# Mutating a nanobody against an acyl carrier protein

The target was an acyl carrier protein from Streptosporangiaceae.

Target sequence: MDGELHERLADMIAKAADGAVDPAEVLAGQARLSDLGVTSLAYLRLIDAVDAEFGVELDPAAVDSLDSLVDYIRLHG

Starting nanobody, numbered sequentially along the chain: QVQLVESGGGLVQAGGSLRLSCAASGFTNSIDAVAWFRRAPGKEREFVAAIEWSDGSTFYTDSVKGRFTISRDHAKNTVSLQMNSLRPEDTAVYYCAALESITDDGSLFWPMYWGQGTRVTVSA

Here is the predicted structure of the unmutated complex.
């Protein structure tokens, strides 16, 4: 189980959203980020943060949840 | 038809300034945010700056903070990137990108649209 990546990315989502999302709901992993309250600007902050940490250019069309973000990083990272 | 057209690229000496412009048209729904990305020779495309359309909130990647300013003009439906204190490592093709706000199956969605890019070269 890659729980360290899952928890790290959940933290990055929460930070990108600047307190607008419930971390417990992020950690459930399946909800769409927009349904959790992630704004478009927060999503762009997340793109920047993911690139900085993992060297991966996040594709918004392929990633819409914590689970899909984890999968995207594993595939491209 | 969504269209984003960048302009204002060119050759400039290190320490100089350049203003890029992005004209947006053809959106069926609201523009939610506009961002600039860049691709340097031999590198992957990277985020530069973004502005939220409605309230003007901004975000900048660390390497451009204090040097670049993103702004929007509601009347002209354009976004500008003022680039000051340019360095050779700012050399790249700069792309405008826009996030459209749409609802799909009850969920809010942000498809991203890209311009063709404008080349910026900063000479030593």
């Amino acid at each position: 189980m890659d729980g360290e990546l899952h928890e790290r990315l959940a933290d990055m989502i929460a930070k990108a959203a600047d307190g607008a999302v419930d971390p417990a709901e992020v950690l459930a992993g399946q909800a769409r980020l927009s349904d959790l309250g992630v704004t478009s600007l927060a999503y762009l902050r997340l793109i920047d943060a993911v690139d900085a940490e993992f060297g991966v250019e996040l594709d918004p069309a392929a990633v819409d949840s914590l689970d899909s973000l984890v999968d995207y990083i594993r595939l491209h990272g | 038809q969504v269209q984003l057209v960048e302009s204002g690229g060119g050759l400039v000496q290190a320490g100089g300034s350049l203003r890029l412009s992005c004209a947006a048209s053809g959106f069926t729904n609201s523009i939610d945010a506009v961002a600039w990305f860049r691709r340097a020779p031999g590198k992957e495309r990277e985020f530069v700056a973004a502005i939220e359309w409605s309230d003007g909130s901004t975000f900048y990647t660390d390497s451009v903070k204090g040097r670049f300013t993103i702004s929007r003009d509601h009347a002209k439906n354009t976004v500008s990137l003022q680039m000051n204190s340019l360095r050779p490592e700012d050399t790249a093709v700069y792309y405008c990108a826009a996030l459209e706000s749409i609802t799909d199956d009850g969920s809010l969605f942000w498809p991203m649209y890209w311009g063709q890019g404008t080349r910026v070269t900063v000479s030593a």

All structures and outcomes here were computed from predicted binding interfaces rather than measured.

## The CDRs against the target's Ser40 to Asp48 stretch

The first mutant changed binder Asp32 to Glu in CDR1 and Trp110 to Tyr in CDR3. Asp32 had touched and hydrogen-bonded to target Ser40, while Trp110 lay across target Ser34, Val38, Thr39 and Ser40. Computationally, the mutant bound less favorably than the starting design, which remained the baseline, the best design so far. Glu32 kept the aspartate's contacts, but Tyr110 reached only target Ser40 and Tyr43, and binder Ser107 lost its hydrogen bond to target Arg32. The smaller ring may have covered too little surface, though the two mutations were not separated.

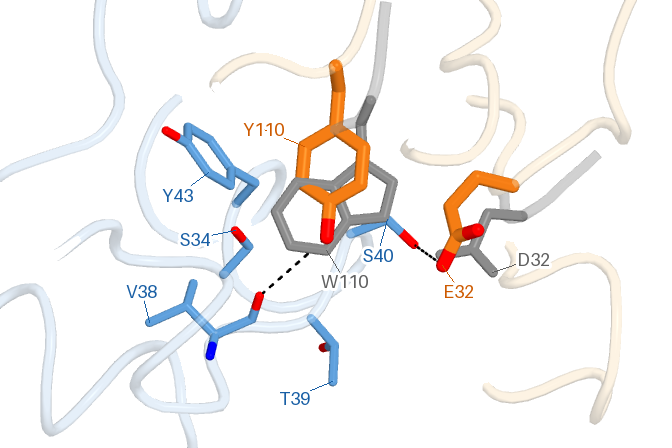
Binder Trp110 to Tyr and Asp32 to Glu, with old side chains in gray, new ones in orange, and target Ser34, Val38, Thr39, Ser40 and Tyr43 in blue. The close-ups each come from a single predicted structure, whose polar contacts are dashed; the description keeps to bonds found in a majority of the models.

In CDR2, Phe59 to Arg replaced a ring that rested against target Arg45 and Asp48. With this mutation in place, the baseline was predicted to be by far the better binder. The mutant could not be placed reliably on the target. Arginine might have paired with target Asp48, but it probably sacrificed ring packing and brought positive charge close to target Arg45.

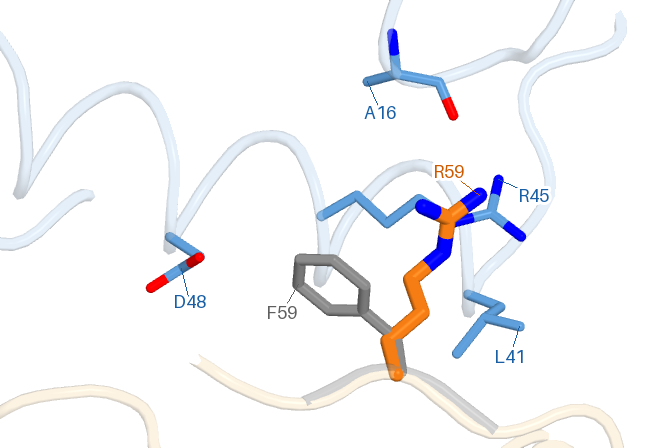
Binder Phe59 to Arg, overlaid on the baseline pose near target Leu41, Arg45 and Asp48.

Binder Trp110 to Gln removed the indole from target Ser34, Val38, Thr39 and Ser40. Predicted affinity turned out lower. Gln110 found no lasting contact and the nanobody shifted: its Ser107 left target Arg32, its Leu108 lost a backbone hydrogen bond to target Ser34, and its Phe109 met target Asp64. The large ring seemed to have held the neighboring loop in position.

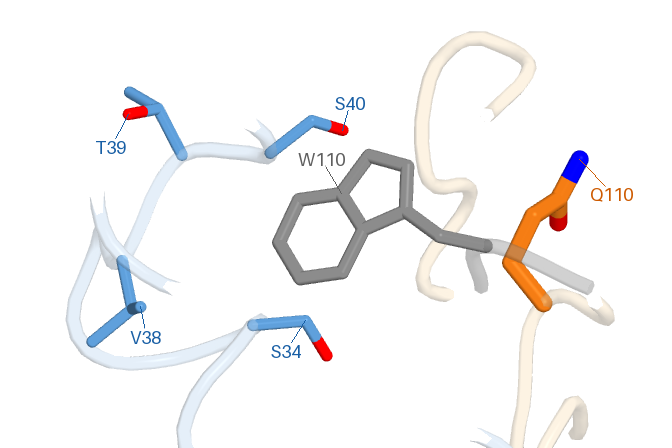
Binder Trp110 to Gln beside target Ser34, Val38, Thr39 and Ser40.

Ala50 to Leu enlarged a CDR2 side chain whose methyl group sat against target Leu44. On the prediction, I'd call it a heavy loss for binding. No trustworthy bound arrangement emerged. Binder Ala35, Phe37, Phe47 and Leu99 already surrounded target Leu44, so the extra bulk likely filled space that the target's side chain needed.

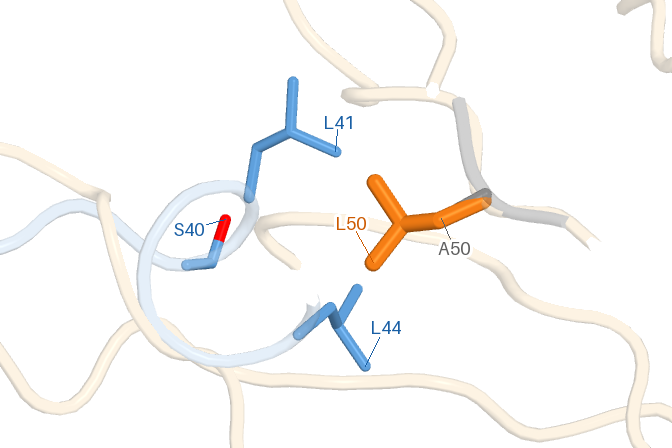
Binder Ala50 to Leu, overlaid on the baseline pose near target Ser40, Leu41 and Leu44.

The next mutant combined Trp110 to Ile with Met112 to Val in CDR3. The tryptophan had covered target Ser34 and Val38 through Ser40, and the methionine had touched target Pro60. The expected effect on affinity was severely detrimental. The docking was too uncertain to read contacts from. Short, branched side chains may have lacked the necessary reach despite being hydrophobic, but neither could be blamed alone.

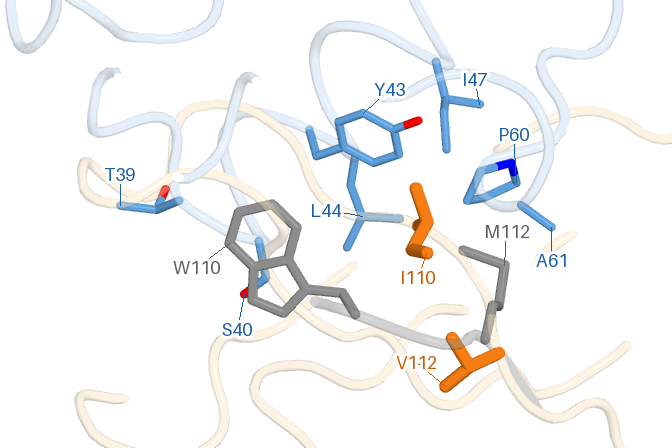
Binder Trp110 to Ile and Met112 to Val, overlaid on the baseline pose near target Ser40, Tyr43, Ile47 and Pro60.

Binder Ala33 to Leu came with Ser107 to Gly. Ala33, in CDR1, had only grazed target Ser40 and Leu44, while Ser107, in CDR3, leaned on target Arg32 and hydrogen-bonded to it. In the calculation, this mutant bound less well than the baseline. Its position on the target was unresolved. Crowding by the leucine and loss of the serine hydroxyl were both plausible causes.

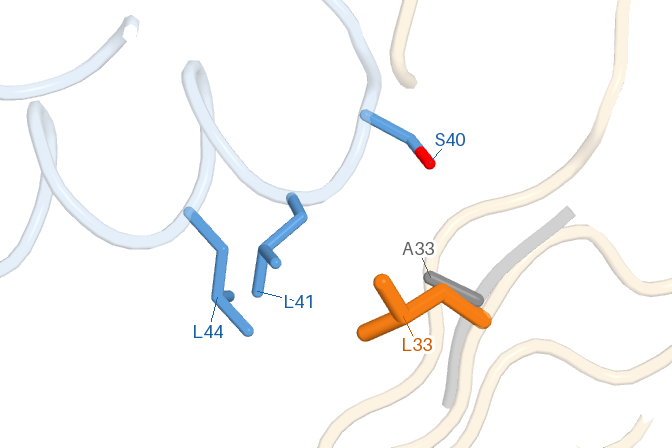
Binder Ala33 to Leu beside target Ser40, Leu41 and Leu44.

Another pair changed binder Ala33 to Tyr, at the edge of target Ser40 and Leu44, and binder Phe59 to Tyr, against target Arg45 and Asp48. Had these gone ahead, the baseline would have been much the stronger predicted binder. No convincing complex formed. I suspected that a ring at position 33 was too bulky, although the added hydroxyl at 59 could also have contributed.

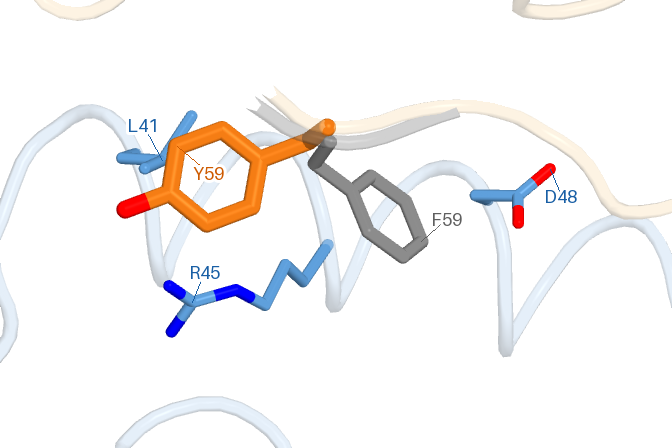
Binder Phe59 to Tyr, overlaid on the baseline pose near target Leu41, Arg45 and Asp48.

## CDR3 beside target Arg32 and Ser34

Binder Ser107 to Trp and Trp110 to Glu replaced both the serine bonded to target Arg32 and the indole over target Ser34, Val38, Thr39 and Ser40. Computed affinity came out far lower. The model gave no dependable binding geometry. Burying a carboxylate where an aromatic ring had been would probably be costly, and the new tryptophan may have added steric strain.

──────────────────────────────

### YOUR TASK
Word for word, quote the lines of the material from the first line through the line with "Here is the", both ends included.

### YOUR SOLUTION
# Mutating a nanobody against an acyl carrier protein

The target was an acyl carrier protein from Streptosporangiaceae.

Target sequence: MDGELHERLADMIAKAADGAVDPAEVLAGQARLSDLGVTSLAYLRLIDAVDAEFGVELDPAAVDSLDSLVDYIRLHG

Starting nanobody, numbered sequentially along the chain: QVQLVESGGGLVQAGGSLRLSCAASGFTNSIDAVAWFRRAPGKEREFVAAIEWSDGSTFYTDSVKGRFTISRDHAKNTVSLQMNSLRPEDTAVYYCAALESITDDGSLFWPMYWGQGTRVTVSA

Here is the predicted structure of the unmutated complex.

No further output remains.